How to Build Content Moderation with Claude API: Automated Safety That Scales

Why Claude Is Effective for Content Moderation

Traditional content moderation uses keyword blocklists and regex patterns. These catch obvious violations but miss context-dependent cases: sarcasm, coded language, cultural references, and content that is technically within policy but violates its spirit. Claude understands context and nuance, making it effective for the gray areas where rule-based systems fail.

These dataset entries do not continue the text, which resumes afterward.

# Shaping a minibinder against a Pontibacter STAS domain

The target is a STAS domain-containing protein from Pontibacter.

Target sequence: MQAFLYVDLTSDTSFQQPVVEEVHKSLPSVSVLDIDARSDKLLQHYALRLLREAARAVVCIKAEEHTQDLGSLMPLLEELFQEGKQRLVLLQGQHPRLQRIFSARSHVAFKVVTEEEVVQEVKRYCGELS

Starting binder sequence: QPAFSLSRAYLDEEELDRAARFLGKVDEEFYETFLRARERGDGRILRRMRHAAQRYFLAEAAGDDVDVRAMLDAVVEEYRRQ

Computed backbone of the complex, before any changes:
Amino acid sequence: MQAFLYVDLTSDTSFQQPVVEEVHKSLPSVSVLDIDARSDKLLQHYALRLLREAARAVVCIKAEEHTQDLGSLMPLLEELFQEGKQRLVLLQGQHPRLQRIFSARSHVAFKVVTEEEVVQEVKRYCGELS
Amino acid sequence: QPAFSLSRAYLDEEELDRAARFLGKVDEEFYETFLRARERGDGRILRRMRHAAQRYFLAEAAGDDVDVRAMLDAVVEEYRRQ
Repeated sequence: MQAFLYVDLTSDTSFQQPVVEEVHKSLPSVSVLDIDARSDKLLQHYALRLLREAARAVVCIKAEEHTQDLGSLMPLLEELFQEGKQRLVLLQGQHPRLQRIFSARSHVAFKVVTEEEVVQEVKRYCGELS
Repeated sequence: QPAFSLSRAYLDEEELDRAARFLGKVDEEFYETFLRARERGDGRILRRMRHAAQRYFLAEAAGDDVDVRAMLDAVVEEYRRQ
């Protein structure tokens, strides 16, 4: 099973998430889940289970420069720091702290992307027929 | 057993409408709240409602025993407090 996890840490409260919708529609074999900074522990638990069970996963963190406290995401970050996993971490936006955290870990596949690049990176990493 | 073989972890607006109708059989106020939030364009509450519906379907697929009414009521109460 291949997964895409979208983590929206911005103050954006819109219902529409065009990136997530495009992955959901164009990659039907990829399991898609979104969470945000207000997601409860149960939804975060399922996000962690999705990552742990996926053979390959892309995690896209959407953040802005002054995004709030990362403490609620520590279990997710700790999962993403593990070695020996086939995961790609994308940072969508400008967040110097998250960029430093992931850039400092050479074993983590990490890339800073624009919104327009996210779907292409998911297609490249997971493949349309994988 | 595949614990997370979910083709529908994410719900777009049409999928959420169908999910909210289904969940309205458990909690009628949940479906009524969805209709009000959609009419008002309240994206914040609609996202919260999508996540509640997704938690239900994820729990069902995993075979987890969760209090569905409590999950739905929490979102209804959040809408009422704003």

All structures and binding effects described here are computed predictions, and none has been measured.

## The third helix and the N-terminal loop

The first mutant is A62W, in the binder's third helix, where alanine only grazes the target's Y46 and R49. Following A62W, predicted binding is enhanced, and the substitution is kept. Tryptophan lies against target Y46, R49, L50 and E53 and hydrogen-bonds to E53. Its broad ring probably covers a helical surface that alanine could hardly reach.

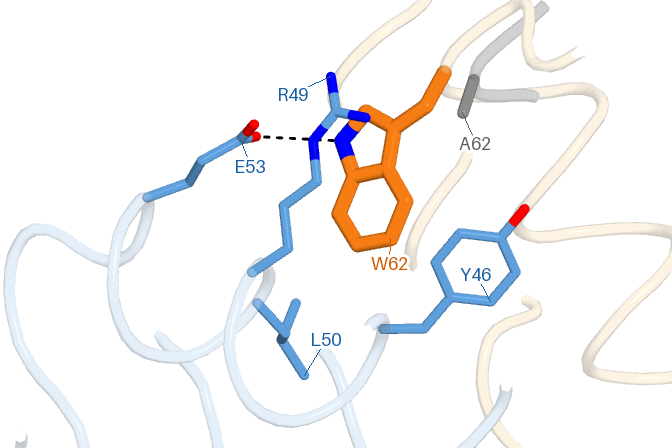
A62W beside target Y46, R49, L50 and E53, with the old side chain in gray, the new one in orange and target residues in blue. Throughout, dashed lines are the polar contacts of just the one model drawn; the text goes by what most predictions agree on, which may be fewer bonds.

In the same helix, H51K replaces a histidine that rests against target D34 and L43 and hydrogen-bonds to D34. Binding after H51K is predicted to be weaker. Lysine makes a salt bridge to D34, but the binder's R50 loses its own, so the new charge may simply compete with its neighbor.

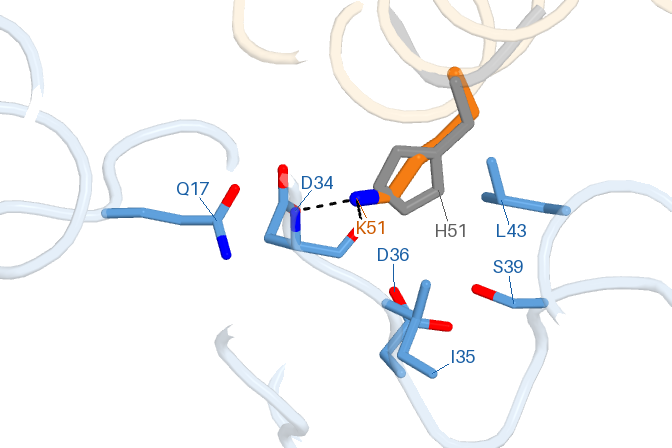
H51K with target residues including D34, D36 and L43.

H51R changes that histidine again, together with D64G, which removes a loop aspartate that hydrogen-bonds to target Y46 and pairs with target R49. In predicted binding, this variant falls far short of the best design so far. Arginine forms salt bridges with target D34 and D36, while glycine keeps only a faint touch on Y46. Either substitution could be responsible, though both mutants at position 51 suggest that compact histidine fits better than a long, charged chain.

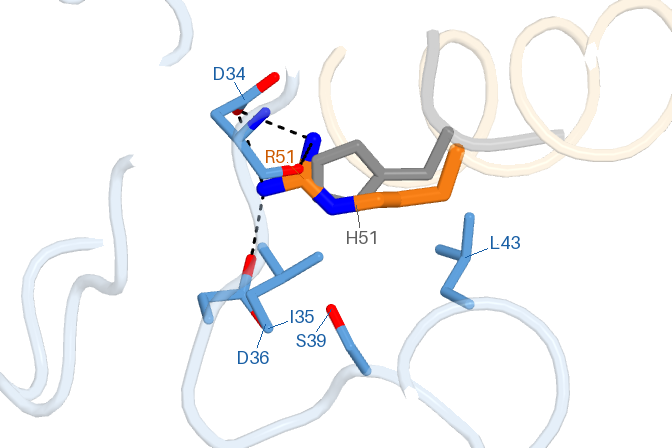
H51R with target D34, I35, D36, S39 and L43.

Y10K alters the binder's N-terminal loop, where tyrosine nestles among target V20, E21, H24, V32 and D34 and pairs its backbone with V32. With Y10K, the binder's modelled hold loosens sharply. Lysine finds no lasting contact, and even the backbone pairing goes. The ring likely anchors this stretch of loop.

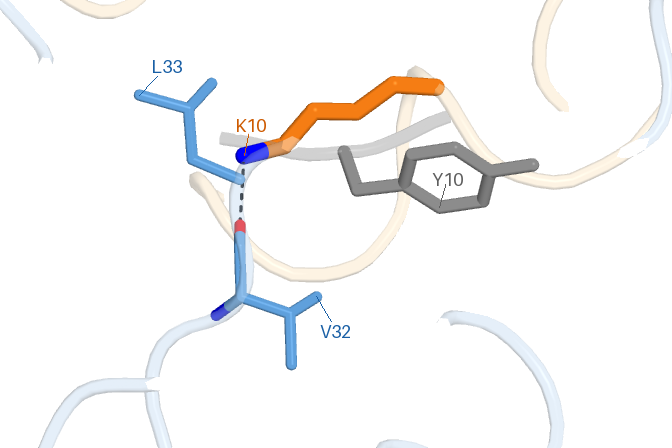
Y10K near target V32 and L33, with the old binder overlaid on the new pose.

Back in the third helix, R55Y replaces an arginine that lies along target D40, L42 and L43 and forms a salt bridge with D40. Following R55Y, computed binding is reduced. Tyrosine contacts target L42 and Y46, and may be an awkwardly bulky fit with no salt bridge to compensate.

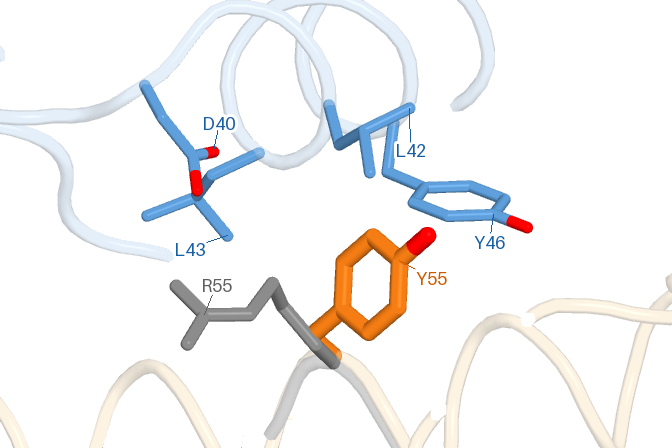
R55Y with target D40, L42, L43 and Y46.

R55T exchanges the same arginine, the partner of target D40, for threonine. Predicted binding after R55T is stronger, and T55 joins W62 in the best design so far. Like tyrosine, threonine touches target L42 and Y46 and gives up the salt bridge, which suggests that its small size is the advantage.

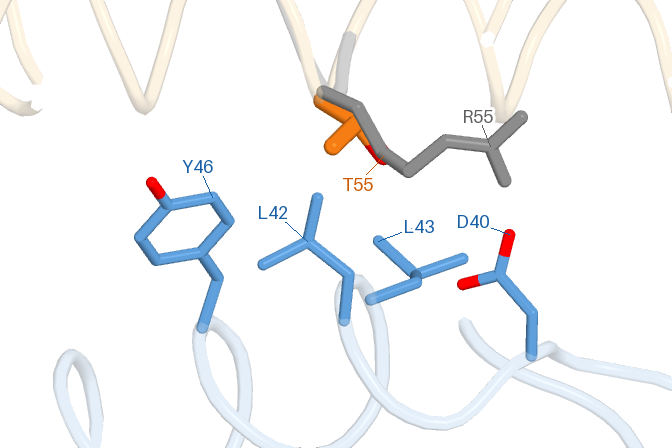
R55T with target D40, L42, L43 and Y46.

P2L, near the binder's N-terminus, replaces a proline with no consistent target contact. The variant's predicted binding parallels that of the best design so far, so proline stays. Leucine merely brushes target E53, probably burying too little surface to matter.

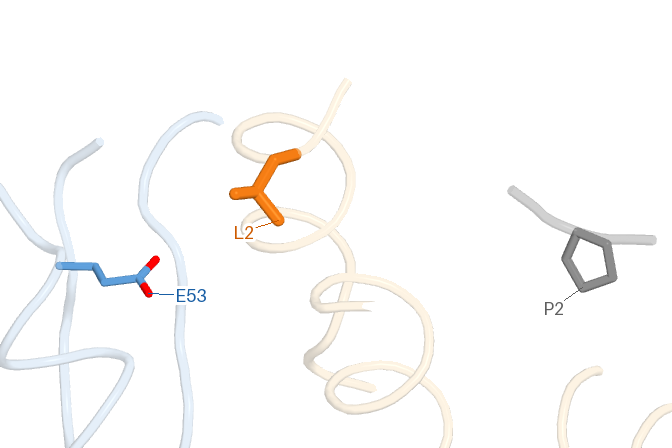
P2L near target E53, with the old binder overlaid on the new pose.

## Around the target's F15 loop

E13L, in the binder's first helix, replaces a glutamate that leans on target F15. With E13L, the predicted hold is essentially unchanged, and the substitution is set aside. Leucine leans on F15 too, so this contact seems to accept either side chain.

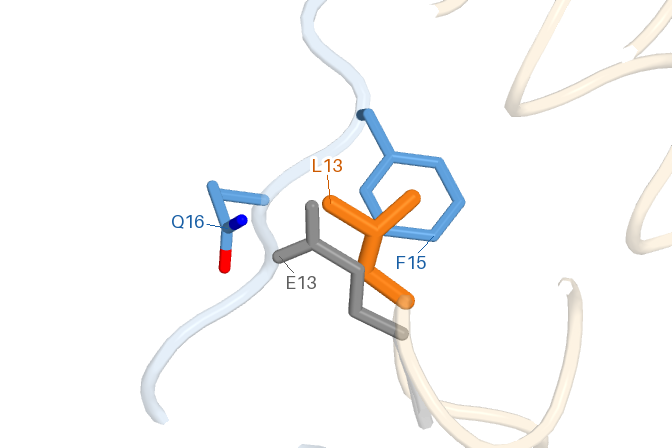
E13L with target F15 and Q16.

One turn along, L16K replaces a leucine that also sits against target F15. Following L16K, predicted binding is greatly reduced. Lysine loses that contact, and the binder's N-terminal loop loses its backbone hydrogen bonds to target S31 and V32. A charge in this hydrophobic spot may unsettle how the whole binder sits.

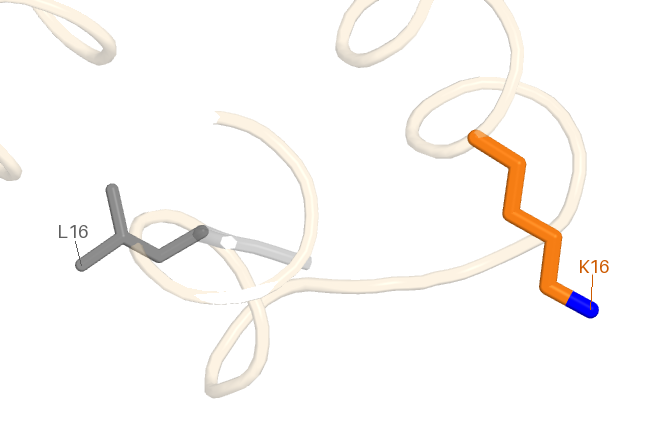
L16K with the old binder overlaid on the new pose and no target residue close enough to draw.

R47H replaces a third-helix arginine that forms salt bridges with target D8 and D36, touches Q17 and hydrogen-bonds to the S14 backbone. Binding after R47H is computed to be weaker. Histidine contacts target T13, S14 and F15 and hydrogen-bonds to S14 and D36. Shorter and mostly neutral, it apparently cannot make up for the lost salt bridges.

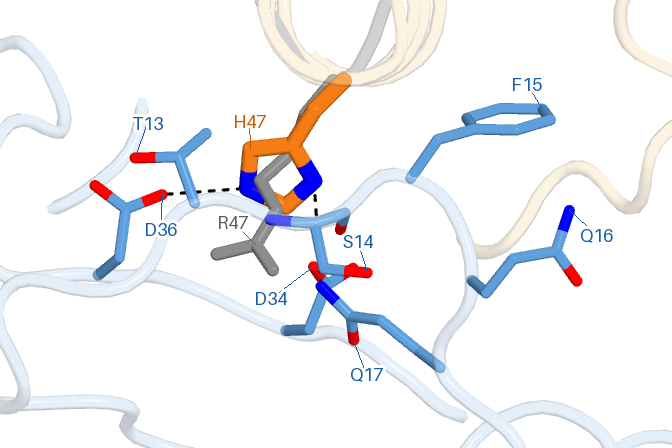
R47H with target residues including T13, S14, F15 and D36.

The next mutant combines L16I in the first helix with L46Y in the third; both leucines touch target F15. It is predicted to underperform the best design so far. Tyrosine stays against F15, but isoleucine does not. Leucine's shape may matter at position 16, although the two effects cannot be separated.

The architecture is straightforward: user-generated content passes through Claude for classification before it is published. Claude evaluates the content against your policies and returns a decision: approve, flag for review, or reject. The entire process takes 1-3 seconds per piece of content.

Building the System

Policy Definition

system_prompt = """You are a content moderator for [Platform].
Evaluate user-generated content against these policies:

APPROVE (content is fine):
- Normal conversation, questions, opinions
- Mild language that is not directed at individuals
- Disagreement expressed respectfully

FLAG FOR REVIEW (human should decide):
- Content that could be interpreted multiple ways
- Potentially sensitive topics discussed thoughtfully
- Borderline language that may or may not violate policy

REJECT (content violates policy):
- Hate speech targeting protected groups
- Explicit threats of violence
- Personally identifiable information (PII) of others
- Spam, scams, or phishing attempts
- Sexually explicit content
- Illegal activity promotion

Respond with JSON:
{"decision": "approve|flag|reject",
 "category": "none|hate_speech|violence|pii|spam|sexual|illegal",
 "confidence": 0.0-1.0,
 "explanation": "brief reason for the decision"}

When uncertain, flag for human review rather than
auto-rejecting. False rejections are worse than false
approvals for user trust."""

The Moderation Pipeline

async def moderate_content(content, user_id):
    response = await client.messages.create(
        model="claude-haiku-4-5-20251001",  # Fast + cheap
        max_tokens=256,
        system=moderation_system_prompt,
        messages=[{"role": "user", "content": content}]
    )

    result = parse_json(response.content[0].text)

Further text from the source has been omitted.